Dataset entries
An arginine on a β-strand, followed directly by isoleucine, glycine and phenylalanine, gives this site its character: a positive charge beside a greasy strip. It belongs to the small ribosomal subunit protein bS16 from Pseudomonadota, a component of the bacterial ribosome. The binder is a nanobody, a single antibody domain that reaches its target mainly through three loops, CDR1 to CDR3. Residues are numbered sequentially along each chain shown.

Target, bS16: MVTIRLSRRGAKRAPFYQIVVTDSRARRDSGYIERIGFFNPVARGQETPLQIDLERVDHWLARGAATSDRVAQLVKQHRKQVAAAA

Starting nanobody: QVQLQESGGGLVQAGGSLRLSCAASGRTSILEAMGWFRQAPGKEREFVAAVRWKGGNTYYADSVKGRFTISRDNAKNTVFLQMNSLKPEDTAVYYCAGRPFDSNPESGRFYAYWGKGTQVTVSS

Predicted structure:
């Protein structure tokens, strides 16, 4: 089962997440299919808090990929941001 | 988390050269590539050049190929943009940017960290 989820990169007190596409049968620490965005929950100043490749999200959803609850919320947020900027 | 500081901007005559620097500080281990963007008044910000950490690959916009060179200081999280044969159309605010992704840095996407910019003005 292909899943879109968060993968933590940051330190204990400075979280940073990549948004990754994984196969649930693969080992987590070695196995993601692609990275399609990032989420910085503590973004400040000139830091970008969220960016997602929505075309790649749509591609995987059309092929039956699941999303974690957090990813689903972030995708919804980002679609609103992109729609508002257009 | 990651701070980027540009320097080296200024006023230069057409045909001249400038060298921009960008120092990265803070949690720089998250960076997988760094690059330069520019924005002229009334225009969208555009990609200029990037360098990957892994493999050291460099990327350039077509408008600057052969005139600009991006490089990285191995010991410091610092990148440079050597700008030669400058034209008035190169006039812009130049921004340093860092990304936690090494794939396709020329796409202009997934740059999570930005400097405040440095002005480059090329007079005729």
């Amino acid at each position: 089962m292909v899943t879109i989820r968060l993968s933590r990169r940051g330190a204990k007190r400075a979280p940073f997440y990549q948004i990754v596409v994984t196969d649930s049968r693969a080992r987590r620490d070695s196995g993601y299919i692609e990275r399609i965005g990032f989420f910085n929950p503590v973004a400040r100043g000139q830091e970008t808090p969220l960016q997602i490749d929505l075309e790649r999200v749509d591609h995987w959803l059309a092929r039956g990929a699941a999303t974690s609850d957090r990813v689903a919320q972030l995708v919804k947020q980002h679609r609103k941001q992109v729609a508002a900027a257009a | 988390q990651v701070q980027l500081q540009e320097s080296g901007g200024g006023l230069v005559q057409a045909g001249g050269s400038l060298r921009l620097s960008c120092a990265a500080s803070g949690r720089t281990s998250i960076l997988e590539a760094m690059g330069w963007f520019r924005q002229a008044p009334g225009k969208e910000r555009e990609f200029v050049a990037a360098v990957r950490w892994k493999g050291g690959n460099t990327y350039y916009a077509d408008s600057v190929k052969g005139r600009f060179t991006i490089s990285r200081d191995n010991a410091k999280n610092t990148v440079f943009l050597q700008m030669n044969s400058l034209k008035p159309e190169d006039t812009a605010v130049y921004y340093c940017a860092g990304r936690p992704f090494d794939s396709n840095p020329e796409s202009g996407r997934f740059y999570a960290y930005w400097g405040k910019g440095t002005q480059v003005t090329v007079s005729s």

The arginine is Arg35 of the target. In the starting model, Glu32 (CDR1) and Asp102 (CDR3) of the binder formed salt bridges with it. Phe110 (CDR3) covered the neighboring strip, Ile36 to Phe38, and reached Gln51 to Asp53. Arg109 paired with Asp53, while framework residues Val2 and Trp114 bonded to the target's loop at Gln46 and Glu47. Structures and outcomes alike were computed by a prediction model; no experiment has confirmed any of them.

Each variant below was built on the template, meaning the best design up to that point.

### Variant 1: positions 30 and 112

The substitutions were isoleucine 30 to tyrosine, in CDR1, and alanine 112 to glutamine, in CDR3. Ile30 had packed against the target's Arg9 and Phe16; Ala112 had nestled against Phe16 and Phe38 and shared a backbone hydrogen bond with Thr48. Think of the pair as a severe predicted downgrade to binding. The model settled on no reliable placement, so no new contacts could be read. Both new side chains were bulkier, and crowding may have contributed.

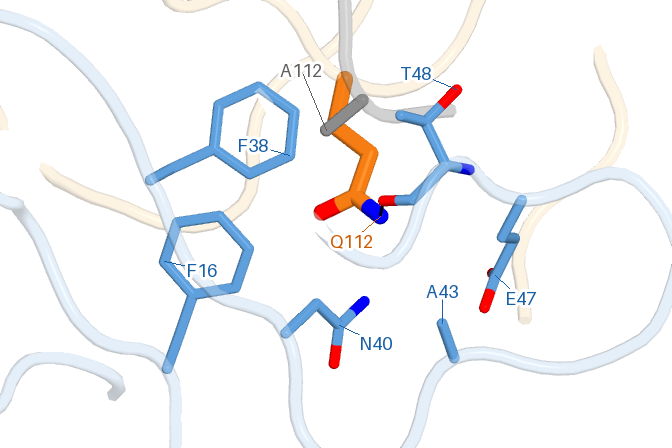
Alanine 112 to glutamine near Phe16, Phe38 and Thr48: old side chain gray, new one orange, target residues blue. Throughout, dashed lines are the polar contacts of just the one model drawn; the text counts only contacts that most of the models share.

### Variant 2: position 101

Assigned task
Give the records back exactly. Leave the pictures out.

Task solution
An arginine on a β-strand, followed directly by isoleucine, glycine and phenylalanine, gives this site its character: a positive charge beside a greasy strip. It belongs to the small ribosomal subunit protein bS16 from Pseudomonadota, a component of the bacterial ribosome. The binder is a nanobody, a single antibody domain that reaches its target mainly through three loops, CDR1 to CDR3. Residues are numbered sequentially along each chain shown.

Target, bS16: MVTIRLSRRGAKRAPFYQIVVTDSRARRDSGYIERIGFFNPVARGQETPLQIDLERVDHWLARGAATSDRVAQLVKQHRKQVAAAA

Starting nanobody: QVQLQESGGGLVQAGGSLRLSCAASGRTSILEAMGWFRQAPGKEREFVAAVRWKGGNTYYADSVKGRFTISRDNAKNTVFLQMNSLKPEDTAVYYCAGRPFDSNPESGRFYAYWGKGTQVTVSS

Predicted structure:
């Protein structure tokens, strides 16, 4: 089962997440299919808090990929941001 | 988390050269590539050049190929943009940017960290 989820990169007190596409049968620490965005929950100043490749999200959803609850919320947020900027 | 500081901007005559620097500080281990963007008044910000950490690959916009060179200081999280044969159309605010992704840095996407910019003005 292909899943879109968060993968933590940051330190204990400075979280940073990549948004990754994984196969649930693969080992987590070695196995993601692609990275399609990032989420910085503590973004400040000139830091970008969220960016997602929505075309790649749509591609995987059309092929039956699941999303974690957090990813689903972030995708919804980002679609609103992109729609508002257009 | 990651701070980027540009320097080296200024006023230069057409045909001249400038060298921009960008120092990265803070949690720089998250960076997988760094690059330069520019924005002229009334225009969208555009990609200029990037360098990957892994493999050291460099990327350039077509408008600057052969005139600009991006490089990285191995010991410091610092990148440079050597700008030669400058034209008035190169006039812009130049921004340093860092990304936690090494794939396709020329796409202009997934740059999570930005400097405040440095002005480059090329007079005729």
């Amino acid at each position: 089962m292909v899943t879109i989820r968060l993968s933590r990169r940051g330190a204990k007190r400075a979280p940073f997440y990549q948004i990754v596409v994984t196969d649930s049968r693969a080992r987590r620490d070695s196995g993601y299919i692609e990275r399609i965005g990032f989420f910085n929950p503590v973004a400040r100043g000139q830091e970008t808090p969220l960016q997602i490749d929505l075309e790649r999200v749509d591609h995987w959803l059309a092929r039956g990929a699941a999303t974690s609850d957090r990813v689903a919320q972030l995708v919804k947020q980002h679609r609103k941001q992109v729609a508002a900027a257009a | 988390q990651v701070q980027l500081q540009e320097s080296g901007g200024g006023l230069v005559q057409a045909g001249g050269s400038l060298r921009l620097s960008c120092a990265a500080s803070g949690r720089t281990s998250i960076l997988e590539a760094m690059g330069w963007f520019r924005q002229a008044p009334g225009k969208e910000r555009e990609f200029v050049a990037a360098v990957r950490w892994k493999g050291g690959n460099t990327y350039y916009a077509d408008s600057v190929k052969g005139r600009f060179t991006i490089s990285r200081d191995n010991a410091k999280n610092t990148v440079f943009l050597q700008m030669n044969s400058l034209k008035p159309e190169d006039t812009a605010v130049y921004y340093c940017a860092g990304r936690p992704f090494d794939s396709n840095p020329e796409s202009g996407r997934f740059y999570a960290y930005w400097g405040k910019g440095t002005q480059v003005t090329v007079s005729s």

The arginine is Arg35 of the target. In the starting model, Glu32 (CDR1) and Asp102 (CDR3) of the binder formed salt bridges with it. Phe110 (CDR3) covered the neighboring strip, Ile36 to Phe38, and reached Gln51 to Asp53. Arg109 paired with Asp53, while framework residues Val2 and Trp114 bonded to the target's loop at Gln46 and Glu47. Structures and outcomes alike were computed by a prediction model; no experiment has confirmed any of them.

Each variant below was built on the template, meaning the best design up to that point.

### Variant 1: positions 30 and 112

The substitutions were isoleucine 30 to tyrosine, in CDR1, and alanine 112 to glutamine, in CDR3. Ile30 had packed against the target's Arg9 and Phe16; Ala112 had nestled against Phe16 and Phe38 and shared a backbone hydrogen bond with Thr48. Think of the pair as a severe predicted downgrade to binding. The model settled on no reliable placement, so no new contacts could be read. Both new side chains were bulkier, and crowding may have contributed.

Alanine 112 to glutamine near Phe16, Phe38 and Thr48: old side chain gray, new one orange, target residues blue. Throughout, dashed lines are the polar contacts of just the one model drawn; the text counts only contacts that most of the models share.

### Variant 2: position 101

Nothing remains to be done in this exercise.